- **TASK**: Although the data below holds other lines too, output only those from the line with "Where do they meet?" up to and including the line with "Structural biologist: At", exactly as they appear.

---------------

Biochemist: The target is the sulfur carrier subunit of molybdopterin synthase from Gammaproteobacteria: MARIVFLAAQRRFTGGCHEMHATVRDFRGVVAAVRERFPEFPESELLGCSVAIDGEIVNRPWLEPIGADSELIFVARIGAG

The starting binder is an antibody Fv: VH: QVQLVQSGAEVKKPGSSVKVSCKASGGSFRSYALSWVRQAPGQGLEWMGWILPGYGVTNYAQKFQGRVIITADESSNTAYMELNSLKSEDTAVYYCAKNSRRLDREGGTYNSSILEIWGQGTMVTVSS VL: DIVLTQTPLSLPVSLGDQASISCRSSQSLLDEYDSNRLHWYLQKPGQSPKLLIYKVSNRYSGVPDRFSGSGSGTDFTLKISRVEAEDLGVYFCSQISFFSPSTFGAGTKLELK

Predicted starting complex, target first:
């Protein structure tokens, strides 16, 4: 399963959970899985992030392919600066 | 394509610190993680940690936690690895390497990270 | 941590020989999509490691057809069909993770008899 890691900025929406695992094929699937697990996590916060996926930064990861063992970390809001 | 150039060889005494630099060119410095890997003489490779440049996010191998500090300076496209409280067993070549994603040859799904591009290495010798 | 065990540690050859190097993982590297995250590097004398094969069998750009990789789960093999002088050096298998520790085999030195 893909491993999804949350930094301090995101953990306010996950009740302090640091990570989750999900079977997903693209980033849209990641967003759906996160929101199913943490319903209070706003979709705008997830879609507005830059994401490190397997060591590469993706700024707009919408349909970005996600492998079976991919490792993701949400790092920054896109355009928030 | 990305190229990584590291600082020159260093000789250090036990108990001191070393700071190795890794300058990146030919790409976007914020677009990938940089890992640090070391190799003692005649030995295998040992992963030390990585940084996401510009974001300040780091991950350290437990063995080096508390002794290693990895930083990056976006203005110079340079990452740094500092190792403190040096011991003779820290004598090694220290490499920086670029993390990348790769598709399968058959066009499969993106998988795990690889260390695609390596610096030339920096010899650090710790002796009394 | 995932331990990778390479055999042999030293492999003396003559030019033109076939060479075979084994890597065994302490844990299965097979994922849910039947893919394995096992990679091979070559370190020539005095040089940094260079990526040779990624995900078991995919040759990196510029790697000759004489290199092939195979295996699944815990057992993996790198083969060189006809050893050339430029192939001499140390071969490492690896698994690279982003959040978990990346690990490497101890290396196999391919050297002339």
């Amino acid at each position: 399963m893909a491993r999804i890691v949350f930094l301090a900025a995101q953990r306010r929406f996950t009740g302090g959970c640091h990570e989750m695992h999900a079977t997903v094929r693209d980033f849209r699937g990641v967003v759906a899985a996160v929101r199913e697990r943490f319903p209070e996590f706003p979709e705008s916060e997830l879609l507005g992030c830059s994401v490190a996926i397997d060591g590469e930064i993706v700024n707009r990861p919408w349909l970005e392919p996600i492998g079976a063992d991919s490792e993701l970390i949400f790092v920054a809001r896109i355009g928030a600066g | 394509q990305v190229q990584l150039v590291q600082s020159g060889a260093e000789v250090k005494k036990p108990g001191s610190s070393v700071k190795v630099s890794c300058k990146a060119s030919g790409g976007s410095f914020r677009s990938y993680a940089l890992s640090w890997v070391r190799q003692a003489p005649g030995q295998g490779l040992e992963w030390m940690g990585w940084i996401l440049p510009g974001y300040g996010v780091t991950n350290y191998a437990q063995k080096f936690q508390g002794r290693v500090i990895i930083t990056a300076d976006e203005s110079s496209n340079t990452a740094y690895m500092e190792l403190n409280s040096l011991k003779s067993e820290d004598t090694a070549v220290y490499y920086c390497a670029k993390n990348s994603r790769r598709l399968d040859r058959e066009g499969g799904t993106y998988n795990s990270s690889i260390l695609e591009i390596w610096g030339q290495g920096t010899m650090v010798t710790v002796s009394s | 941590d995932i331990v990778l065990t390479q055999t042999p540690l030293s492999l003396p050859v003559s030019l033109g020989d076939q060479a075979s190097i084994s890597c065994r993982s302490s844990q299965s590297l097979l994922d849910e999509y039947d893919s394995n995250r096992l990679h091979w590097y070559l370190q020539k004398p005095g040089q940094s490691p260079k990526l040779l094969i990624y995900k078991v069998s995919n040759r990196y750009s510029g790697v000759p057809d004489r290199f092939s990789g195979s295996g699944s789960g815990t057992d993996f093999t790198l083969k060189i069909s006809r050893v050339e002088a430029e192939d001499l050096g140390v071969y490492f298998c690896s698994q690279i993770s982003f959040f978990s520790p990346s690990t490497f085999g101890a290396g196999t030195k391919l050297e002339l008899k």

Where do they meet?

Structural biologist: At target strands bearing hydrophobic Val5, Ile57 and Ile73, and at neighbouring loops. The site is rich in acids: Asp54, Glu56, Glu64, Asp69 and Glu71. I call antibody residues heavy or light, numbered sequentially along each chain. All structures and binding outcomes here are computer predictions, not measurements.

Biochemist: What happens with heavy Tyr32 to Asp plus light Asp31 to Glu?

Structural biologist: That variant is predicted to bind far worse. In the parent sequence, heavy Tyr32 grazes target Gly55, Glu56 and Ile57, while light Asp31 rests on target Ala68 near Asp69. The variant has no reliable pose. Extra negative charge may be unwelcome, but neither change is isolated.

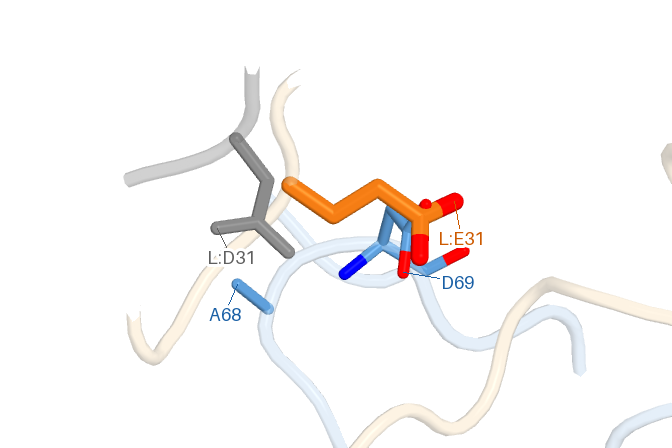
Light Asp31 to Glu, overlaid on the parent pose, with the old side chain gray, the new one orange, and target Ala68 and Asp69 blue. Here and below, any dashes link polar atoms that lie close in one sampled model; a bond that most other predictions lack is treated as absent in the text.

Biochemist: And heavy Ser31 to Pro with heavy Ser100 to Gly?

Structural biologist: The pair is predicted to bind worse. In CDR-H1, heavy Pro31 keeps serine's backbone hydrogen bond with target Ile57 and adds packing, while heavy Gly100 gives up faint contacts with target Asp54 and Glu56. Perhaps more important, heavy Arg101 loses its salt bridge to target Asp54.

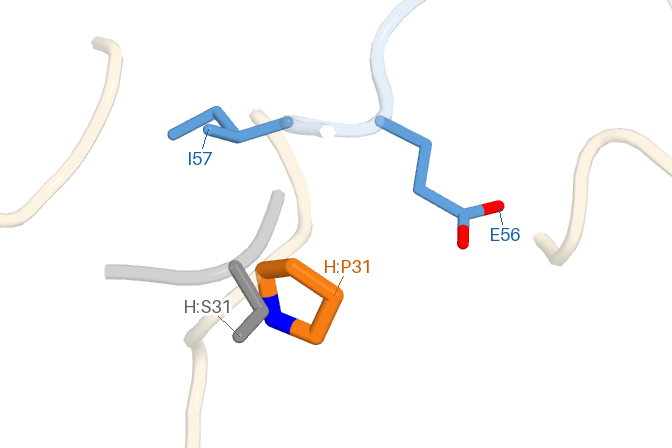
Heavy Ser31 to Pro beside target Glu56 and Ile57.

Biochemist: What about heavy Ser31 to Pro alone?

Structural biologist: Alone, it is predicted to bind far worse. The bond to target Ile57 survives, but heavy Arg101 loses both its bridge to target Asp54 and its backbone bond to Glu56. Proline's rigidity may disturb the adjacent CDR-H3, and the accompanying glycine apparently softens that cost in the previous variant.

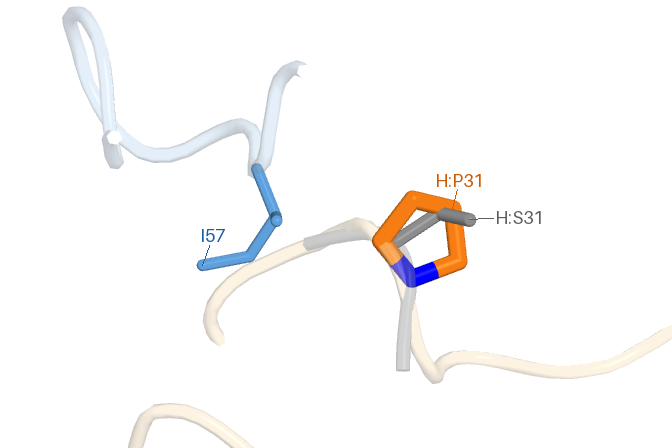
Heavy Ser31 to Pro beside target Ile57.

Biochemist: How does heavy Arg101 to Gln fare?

---------------

- **RESULT FOR THIS TASK**:
Where do they meet?

Structural biologist: At target strands bearing hydrophobic Val5, Ile57 and Ile73, and at neighbouring loops. The site is rich in acids: Asp54, Glu56, Glu64, Asp69 and Glu71. I call antibody residues heavy or light, numbered sequentially along each chain. All structures and binding outcomes here are computer predictions, not measurements.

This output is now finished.